(Exercise objective) From the data that follows, copy every line holding the string "beside".

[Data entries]
__________

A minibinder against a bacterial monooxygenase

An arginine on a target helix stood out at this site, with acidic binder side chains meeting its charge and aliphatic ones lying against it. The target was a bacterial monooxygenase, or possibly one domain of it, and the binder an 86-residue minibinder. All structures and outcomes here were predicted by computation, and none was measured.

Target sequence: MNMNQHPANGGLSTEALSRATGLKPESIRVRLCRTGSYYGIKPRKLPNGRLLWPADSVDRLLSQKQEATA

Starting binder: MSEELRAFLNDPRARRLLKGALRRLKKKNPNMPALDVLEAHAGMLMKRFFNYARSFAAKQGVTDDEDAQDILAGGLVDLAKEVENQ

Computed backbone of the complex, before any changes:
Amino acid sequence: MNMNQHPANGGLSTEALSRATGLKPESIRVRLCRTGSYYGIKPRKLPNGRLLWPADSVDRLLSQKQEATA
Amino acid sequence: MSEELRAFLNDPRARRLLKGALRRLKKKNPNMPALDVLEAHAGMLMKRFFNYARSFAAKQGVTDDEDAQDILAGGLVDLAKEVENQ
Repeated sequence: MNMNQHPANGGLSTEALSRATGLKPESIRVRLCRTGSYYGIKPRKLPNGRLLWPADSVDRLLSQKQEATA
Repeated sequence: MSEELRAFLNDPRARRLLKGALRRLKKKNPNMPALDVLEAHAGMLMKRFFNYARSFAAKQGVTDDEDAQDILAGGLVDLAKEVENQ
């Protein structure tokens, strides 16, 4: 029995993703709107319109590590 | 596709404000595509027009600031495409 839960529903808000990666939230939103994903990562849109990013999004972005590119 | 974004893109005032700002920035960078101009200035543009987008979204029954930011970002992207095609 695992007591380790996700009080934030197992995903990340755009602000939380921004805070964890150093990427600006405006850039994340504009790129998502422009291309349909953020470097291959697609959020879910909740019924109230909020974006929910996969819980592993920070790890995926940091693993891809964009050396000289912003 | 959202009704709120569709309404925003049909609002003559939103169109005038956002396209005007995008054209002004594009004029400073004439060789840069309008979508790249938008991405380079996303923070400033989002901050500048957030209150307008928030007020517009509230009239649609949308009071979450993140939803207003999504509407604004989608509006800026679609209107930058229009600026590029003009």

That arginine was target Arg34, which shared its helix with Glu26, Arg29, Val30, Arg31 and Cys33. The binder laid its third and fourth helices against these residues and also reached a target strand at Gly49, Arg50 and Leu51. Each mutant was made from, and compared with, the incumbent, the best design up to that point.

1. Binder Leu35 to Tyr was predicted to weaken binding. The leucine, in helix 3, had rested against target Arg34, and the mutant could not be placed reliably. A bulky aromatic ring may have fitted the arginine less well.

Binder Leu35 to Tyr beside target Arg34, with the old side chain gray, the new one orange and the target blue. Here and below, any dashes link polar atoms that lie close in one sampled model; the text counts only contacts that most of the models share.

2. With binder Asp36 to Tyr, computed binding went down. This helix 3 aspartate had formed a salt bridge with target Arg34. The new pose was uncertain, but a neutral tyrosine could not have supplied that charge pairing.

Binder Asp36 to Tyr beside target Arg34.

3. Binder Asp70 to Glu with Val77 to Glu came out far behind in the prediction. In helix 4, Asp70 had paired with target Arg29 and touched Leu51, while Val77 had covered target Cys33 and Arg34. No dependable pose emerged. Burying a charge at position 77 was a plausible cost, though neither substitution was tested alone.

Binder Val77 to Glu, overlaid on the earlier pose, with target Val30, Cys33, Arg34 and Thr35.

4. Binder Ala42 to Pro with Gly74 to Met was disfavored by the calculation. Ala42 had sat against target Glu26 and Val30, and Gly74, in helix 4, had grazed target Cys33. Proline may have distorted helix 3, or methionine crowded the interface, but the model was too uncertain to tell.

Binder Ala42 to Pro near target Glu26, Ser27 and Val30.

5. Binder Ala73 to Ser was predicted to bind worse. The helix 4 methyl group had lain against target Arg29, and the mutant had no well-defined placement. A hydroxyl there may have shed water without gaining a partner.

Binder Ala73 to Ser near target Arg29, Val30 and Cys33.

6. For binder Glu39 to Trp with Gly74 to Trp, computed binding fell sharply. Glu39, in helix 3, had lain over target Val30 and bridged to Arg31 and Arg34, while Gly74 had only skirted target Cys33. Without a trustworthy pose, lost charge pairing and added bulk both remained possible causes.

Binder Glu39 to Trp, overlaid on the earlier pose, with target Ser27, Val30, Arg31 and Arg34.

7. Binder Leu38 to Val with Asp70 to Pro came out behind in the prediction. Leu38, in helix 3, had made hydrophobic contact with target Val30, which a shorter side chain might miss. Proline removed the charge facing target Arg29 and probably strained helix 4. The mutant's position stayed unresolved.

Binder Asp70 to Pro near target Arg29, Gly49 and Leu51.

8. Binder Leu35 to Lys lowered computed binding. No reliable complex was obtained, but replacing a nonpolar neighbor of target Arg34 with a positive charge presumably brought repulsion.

__________

(Result)
Binder Leu35 to Tyr beside target Arg34, with the old side chain gray, the new one orange and the target blue. Here and below, any dashes link polar atoms that lie close in one sampled model; the text counts only contacts that most of the models share.
Binder Asp36 to Tyr beside target Arg34.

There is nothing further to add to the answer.